Items from a dataset
——
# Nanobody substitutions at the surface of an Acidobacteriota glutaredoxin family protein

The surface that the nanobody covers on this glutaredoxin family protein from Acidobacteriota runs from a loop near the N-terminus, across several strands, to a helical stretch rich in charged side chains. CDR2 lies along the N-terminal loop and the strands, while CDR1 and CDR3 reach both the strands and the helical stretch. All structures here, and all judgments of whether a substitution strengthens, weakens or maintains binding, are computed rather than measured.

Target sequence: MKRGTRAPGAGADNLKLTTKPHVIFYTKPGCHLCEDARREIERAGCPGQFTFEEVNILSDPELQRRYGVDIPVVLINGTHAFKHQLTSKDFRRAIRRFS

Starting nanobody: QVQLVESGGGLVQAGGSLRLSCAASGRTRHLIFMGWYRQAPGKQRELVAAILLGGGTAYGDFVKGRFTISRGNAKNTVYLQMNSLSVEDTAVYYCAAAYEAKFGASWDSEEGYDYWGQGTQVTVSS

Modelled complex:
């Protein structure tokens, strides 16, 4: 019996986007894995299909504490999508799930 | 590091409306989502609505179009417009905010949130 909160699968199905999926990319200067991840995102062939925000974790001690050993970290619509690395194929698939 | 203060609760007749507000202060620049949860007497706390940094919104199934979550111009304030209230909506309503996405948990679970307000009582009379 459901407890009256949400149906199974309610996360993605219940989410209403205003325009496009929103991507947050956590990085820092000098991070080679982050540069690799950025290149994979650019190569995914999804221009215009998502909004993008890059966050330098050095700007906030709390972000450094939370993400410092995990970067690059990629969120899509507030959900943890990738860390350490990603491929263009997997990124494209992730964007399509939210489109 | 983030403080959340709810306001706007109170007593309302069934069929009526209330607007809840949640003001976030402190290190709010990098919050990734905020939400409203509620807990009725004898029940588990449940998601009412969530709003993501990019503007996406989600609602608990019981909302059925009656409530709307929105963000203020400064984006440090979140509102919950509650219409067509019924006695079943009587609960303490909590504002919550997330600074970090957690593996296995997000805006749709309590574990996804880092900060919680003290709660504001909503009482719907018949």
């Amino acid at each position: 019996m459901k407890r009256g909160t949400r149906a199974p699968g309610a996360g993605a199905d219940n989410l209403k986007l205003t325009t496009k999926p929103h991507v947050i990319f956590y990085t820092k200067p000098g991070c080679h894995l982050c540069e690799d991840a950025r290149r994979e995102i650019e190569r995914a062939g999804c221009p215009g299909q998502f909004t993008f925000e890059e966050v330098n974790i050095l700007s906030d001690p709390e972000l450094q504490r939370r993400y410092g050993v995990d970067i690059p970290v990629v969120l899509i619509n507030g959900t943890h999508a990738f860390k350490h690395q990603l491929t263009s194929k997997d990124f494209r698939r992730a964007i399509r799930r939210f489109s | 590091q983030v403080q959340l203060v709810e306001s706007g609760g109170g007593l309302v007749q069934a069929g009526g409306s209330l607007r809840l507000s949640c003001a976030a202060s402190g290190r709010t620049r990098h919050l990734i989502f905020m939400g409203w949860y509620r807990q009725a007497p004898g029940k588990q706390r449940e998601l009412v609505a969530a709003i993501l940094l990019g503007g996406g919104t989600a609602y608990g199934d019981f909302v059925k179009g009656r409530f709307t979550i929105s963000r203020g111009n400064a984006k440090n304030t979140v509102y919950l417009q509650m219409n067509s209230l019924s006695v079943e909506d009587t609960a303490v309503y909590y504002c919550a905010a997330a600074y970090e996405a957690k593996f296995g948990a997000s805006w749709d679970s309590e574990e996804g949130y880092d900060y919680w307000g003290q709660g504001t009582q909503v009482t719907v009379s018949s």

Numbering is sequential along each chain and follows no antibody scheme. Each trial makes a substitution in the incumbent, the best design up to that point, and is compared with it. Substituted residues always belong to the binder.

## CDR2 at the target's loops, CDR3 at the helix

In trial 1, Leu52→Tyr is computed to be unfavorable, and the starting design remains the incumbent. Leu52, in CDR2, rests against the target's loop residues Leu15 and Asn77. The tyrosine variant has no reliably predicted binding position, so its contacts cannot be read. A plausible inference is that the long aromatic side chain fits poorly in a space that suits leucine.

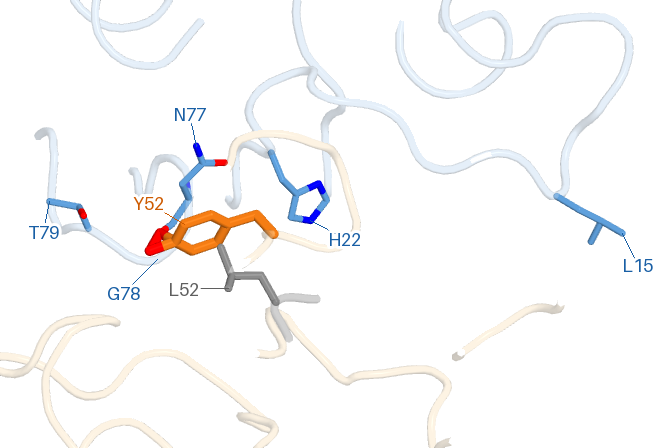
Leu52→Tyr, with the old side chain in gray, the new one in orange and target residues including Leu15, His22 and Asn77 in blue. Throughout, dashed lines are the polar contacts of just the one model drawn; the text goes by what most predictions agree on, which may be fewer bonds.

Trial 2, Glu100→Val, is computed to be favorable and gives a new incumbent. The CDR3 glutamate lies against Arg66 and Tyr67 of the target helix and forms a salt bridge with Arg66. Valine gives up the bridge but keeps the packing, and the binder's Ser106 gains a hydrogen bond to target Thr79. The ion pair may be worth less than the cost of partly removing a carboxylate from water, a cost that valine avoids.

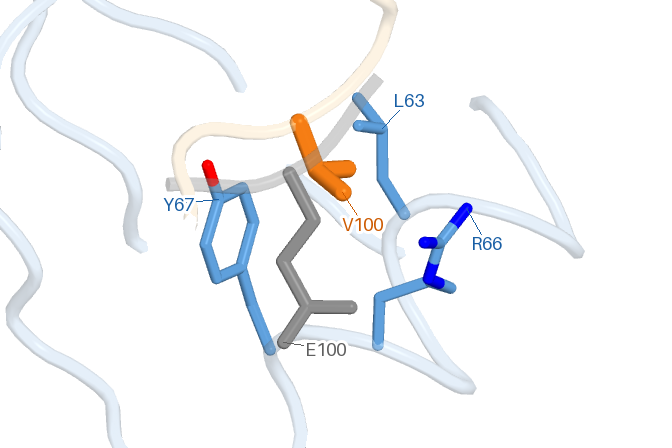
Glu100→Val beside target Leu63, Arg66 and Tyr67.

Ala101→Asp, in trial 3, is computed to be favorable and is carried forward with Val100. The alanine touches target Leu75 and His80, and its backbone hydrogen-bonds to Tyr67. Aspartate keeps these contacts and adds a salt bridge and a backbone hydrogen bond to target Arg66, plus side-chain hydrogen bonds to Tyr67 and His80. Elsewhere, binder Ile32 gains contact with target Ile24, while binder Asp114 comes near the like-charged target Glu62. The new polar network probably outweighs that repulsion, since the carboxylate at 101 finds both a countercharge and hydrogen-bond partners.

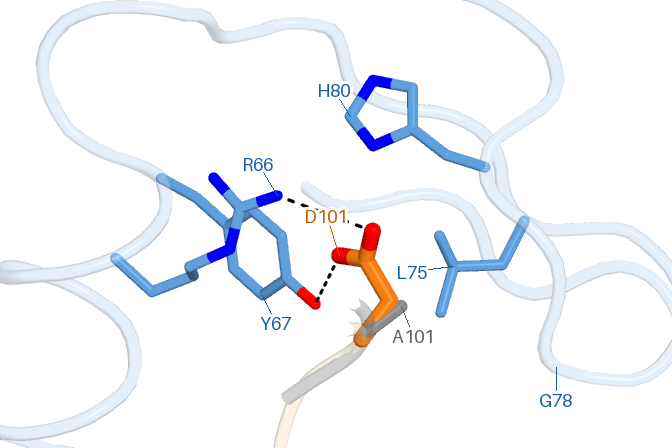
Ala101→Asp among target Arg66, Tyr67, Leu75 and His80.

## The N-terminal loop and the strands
——
> **Aim of the exercise**
Select and copy each line from the data that includes the word "along".

> **Problem solution**
The surface that the nanobody covers on this glutaredoxin family protein from Acidobacteriota runs from a loop near the N-terminus, across several strands, to a helical stretch rich in charged side chains. CDR2 lies along the N-terminal loop and the strands, while CDR1 and CDR3 reach both the strands and the helical stretch. All structures here, and all judgments of whether a substitution strengthens, weakens or maintains binding, are computed rather than measured.
Numbering is sequential along each chain and follows no antibody scheme. Each trial makes a substitution in the incumbent, the best design up to that point, and is compared with it. Substituted residues always belong to the binder.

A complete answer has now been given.